> Problem description
Lines with the word "minibinder": copy all of them from the entries below.

(Items listed in a dataset)
__________

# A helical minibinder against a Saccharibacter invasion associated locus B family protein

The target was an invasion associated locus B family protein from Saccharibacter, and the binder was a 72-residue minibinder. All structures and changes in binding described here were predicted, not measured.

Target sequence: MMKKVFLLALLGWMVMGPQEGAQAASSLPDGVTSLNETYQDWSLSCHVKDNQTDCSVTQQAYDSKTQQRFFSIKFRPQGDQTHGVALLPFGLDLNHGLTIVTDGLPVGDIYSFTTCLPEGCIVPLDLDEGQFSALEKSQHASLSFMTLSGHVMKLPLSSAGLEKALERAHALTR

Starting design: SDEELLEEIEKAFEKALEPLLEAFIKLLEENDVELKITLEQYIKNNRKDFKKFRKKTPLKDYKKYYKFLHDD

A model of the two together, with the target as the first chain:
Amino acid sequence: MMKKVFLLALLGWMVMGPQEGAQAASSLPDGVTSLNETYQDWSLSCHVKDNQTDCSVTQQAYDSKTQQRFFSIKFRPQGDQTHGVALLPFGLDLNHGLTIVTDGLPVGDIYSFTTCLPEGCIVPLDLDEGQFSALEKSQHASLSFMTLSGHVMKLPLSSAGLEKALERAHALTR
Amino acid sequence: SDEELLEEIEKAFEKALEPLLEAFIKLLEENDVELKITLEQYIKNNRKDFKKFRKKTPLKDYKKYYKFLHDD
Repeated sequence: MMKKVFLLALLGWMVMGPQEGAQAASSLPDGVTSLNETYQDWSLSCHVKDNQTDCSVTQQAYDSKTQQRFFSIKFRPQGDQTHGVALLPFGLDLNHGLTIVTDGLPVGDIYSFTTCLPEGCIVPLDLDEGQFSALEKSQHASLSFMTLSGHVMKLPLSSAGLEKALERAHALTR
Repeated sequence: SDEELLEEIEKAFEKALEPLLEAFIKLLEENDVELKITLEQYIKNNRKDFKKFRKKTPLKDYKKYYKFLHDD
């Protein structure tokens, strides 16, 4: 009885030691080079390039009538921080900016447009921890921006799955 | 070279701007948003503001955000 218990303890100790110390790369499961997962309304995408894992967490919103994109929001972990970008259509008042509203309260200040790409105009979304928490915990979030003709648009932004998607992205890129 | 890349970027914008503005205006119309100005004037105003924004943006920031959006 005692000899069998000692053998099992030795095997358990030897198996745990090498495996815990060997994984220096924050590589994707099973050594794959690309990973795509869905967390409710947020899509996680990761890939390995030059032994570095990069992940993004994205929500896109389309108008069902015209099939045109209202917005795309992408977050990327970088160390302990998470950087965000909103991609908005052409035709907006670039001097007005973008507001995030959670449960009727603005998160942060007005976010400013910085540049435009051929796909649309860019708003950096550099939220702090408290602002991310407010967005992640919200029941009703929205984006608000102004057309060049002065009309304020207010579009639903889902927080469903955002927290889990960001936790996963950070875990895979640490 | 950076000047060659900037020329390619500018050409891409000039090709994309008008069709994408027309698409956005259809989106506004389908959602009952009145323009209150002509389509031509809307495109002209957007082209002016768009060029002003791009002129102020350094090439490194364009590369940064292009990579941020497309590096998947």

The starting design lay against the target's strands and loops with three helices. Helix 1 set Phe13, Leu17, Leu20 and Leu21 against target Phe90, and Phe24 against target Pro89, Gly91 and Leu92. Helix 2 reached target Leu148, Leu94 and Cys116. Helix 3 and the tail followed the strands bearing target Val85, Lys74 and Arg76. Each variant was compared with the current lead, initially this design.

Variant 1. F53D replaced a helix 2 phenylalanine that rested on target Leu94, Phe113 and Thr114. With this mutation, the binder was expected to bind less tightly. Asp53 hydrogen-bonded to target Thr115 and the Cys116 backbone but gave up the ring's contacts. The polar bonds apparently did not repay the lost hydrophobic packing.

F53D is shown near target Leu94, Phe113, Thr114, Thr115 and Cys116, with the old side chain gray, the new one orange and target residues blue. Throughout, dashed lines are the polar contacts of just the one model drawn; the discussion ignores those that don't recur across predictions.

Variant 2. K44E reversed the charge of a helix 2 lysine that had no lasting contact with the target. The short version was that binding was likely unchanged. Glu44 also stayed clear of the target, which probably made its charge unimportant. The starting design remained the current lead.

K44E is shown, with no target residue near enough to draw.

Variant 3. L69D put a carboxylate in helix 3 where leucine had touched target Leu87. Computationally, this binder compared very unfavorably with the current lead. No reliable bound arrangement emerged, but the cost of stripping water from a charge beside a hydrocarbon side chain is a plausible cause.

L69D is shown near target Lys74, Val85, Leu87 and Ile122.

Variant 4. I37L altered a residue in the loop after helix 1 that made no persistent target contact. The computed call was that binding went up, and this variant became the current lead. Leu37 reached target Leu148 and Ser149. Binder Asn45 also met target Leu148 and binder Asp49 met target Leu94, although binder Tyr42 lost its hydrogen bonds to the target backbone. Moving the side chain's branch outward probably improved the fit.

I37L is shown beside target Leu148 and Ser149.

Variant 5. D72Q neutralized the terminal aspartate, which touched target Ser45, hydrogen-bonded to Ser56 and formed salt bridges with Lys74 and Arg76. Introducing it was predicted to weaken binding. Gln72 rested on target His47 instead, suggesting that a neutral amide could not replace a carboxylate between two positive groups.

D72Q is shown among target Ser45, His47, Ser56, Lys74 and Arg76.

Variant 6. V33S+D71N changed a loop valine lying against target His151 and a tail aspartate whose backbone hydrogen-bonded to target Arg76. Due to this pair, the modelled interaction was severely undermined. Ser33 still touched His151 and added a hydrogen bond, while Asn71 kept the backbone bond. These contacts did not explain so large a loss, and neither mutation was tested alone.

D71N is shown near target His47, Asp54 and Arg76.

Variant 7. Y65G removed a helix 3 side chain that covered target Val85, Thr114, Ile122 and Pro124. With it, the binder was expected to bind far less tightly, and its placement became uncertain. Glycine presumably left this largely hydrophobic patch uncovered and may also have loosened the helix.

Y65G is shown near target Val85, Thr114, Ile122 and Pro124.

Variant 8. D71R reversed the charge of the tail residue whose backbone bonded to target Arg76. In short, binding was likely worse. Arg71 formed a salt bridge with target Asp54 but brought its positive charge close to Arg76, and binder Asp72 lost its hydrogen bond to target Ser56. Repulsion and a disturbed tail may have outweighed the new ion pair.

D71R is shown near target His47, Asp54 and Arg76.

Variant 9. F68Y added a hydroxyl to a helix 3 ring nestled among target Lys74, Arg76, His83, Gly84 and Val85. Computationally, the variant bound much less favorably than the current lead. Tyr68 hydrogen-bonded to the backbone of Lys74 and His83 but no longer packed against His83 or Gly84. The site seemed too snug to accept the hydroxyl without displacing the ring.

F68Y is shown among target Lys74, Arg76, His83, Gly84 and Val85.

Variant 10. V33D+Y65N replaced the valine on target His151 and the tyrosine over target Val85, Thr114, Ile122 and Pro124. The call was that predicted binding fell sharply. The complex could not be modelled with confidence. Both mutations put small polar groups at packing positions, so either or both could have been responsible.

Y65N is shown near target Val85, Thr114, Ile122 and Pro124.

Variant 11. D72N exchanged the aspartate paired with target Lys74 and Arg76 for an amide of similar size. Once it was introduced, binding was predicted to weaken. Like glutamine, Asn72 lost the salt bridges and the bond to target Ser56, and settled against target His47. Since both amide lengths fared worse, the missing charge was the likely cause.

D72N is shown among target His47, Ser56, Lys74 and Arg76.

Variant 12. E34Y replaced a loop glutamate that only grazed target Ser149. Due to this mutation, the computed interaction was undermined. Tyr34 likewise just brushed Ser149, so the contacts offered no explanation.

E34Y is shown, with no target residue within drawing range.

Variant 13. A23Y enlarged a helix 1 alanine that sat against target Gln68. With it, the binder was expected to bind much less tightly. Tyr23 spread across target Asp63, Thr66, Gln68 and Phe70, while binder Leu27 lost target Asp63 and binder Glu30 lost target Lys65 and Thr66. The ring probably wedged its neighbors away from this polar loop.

__________

> Solution to the problem
# A helical minibinder against a Saccharibacter invasion associated locus B family protein
The target was an invasion associated locus B family protein from Saccharibacter, and the binder was a 72-residue minibinder. All structures and changes in binding described here were predicted, not measured.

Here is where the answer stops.